While Malott spent his formative years in the UFC operating out of Team Alpha Male in Sacramento, California, he recently returned to Canada to re-establish his roots and sharpen his skills closer to home. Nevertheless, time spent with fighters like Urijah Faber, Andre Fili and Josh Emmett spurred undeniable growth in “Proper Mike” when it mattered most.
“I miss those guys. I love those guys,” he said. “I’m in a new chapter in my life, living and training back home in Canada. It’s something I’ve been wanting for years. I loved my time with Alpha Male, and I hope to go down and see those guys again soon. It’s a room full of killers, and the experiences I got from that room, from training with those guys, from traveling the world cornering and coaching and fighting with those guys [gave me] memories I’ll carry on for the rest of my life.”

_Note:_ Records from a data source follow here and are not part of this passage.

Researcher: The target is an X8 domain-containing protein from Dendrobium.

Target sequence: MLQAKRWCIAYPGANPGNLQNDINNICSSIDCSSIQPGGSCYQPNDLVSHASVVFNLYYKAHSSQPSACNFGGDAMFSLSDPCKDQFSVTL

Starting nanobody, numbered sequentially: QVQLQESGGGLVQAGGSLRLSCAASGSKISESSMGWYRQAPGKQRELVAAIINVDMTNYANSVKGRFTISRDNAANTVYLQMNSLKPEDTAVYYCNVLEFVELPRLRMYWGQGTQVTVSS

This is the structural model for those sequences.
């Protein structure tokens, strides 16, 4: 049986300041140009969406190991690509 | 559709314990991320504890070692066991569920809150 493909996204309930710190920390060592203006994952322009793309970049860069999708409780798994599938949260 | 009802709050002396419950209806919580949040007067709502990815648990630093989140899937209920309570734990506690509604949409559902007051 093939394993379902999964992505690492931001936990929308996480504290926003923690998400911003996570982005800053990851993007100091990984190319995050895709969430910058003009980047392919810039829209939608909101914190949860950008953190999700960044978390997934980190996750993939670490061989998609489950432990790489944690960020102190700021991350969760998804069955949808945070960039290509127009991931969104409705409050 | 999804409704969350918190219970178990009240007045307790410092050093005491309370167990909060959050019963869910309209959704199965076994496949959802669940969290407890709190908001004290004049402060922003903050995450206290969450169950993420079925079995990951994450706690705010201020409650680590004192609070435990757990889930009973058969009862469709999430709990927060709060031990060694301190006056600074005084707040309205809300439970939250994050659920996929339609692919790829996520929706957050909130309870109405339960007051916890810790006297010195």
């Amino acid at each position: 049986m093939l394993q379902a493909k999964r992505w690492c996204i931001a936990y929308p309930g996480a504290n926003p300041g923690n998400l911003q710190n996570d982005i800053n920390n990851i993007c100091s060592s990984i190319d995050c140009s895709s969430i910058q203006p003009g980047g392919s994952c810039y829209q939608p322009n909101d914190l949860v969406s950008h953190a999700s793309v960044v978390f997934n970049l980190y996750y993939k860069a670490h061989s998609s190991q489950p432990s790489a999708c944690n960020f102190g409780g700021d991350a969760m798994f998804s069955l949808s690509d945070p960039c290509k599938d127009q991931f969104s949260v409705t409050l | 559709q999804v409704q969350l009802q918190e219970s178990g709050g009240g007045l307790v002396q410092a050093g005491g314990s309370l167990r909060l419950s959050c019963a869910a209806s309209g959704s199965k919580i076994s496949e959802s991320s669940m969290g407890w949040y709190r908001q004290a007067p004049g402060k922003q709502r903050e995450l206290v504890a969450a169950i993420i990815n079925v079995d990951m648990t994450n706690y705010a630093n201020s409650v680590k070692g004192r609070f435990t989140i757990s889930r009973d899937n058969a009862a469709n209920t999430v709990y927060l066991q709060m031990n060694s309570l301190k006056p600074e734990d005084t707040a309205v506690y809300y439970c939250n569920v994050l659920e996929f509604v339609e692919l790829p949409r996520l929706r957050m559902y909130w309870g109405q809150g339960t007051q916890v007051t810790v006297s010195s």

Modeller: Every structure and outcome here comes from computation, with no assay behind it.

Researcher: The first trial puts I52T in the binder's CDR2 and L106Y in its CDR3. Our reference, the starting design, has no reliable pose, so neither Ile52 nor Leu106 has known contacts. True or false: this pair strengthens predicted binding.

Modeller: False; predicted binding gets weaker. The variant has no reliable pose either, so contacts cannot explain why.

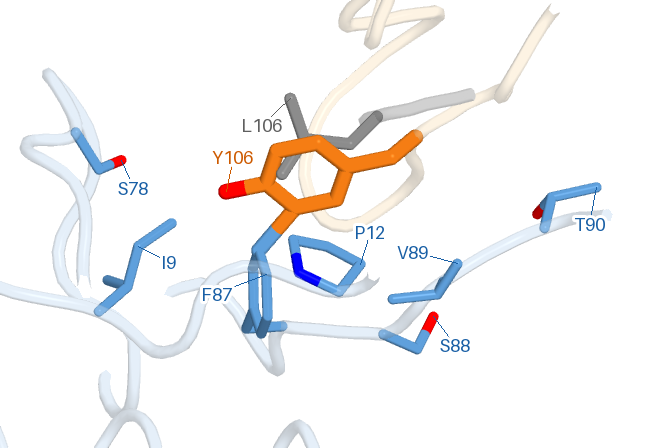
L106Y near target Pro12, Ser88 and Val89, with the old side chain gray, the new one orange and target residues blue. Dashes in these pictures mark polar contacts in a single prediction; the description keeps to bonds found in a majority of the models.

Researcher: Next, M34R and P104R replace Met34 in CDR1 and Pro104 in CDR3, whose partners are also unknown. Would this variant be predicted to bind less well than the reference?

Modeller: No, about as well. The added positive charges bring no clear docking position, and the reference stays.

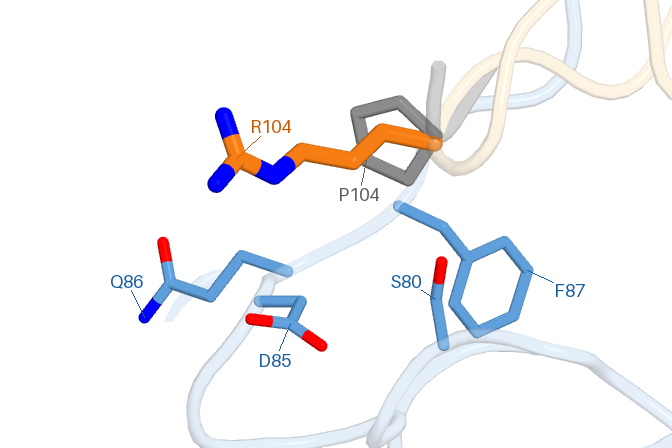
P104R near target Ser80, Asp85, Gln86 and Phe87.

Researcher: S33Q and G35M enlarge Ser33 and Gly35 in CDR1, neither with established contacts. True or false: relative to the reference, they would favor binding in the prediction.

With an impressive 10-1-1 record in tow and all 10 of his victories having resulted in finishes, Malott steps into a brighter spotlight as a substantial favorite, an entire country behind him. He hopes to disappoint those who expect him to shrink in the moment. Gone is the teenager who watched St. Pierre ply his masterful trade in front of thousands of his fellow Canadians, replaced by a man who would like nothing more than to travel down the trail the pound-for-pound great blazed for him.
“This is privilege, not pressure,” Malott said. “I’ve been wanting to do this my whole life. This is something I’ve spent the last 20 years preparing to do and visualizing and, in my mind, manifesting. I was just a kid from Waterdown, Ontario, who started training karate and taekwondo at 14 and was like, ‘I’m going to find a way to fight in the UFC. This is what we have in town right now, and I’m going to do everything I can and I’m not going to lose focus of this goal. I’m making this happen.’
“I feel empowered by this,” he added. “I feel energized. I don’t feel like there’s anything holding me back. I feel like there’s only things lifting me up.”